終幕の場面の続きがあっても良さそうだが、問題が出切った所で話を切り上げている。
「クィンテットPR」という企画会社を起業した5人の船出の日と、その7か月後の状況が描かれるが、出だしで社長が「大きな夢」を語り、威勢よく乾杯と来れば、前途多難を予感せずにいないが、場面変って七か月後、豈はからんや成功譚とは程遠い状況である。早くも内憂でガタついている。一方彼らの企画の売り込み先であるテレビ局(制作会社?)側の内部事情も描かれ、「業界」に横行しているだろう非公式な売込みやパワハラぎりぎりの駆け引きを十分想像させる場面のリアリティは、その八方塞がりに観客を鬱屈した気分に落とすが、索漠として映じていた風景に真実の水脈が見えて来る。
しがらみが支配する業界での新規参入は、「良い企画を売り込む」だけでは立ち行かない事が素人目にも想像できるが、その通りに会社の業績が思わしくないのは、社長の「勝算」の裏付けがなく(芝居では殆ど表面に出て来ない)、社員を叱咤するしか能がない(そういう場面しか切り取られていないので)事が原因でしょ? というあたりをチクリとやりたい芝居かな、と前半「勘違い」したが、実は違った。不良がたまに良い事をすると好感度抜群、みたいに、この芝居では人の熱意や善意が蹴散らされておかしくない(視聴率至上主義の)社会の中で、筋を通そうとする人間の意志が一抹の希望を担保するのだ、という話。

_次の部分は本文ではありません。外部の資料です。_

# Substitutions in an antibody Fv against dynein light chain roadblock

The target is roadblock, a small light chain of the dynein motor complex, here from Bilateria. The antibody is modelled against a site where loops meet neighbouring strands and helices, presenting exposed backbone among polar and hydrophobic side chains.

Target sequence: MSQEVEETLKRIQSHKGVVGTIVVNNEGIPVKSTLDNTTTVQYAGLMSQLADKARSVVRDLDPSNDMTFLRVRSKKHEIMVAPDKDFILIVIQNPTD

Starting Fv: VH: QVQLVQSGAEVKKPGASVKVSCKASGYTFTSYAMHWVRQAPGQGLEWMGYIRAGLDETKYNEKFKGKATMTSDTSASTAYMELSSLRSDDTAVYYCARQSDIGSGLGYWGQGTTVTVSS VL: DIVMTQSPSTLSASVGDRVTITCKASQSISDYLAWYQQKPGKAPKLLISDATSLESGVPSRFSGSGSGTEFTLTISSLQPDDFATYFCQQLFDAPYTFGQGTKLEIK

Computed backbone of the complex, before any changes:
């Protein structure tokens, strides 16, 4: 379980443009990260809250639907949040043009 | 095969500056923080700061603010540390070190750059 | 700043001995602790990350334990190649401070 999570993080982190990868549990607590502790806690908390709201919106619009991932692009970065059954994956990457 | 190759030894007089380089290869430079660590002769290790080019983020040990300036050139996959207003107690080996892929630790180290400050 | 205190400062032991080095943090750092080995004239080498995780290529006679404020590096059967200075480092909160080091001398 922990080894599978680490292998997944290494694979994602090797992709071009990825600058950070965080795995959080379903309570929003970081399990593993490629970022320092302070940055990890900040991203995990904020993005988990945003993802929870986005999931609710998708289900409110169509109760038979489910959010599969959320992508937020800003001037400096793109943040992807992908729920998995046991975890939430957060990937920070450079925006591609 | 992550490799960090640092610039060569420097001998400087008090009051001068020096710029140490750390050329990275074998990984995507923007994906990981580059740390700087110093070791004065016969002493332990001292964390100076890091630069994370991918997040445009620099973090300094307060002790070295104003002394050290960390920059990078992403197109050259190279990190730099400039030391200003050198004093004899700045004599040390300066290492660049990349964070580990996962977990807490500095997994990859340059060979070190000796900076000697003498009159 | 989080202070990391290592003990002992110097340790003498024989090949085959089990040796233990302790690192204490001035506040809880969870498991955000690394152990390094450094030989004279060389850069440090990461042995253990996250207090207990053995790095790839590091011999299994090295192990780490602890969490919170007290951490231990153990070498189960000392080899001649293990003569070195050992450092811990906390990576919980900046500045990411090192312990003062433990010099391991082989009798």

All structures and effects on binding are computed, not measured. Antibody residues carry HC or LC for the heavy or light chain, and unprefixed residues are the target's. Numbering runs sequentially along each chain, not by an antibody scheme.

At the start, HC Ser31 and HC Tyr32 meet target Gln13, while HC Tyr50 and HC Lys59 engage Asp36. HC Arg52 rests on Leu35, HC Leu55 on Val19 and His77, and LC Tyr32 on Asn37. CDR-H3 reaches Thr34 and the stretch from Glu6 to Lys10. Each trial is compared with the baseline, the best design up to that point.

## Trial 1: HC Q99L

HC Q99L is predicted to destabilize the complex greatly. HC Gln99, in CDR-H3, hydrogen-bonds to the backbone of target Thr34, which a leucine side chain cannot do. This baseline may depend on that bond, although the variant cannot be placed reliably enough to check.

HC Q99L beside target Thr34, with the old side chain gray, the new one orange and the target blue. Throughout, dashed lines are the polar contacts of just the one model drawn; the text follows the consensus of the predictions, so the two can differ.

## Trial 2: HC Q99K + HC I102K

巨大資本に利するための制度的足場が整えられていく(またそういう話題が報道に乗らない)日本で、私は殆ど希望を見る事ができないが、この芝居のディレクターのように視聴率を慮りながらも社会に寄与する情報を選択的に流す、という筋を通す人間が(意志が)風向きを変える事もある、人間捨てたものではない、という作者の思いは受け取れた。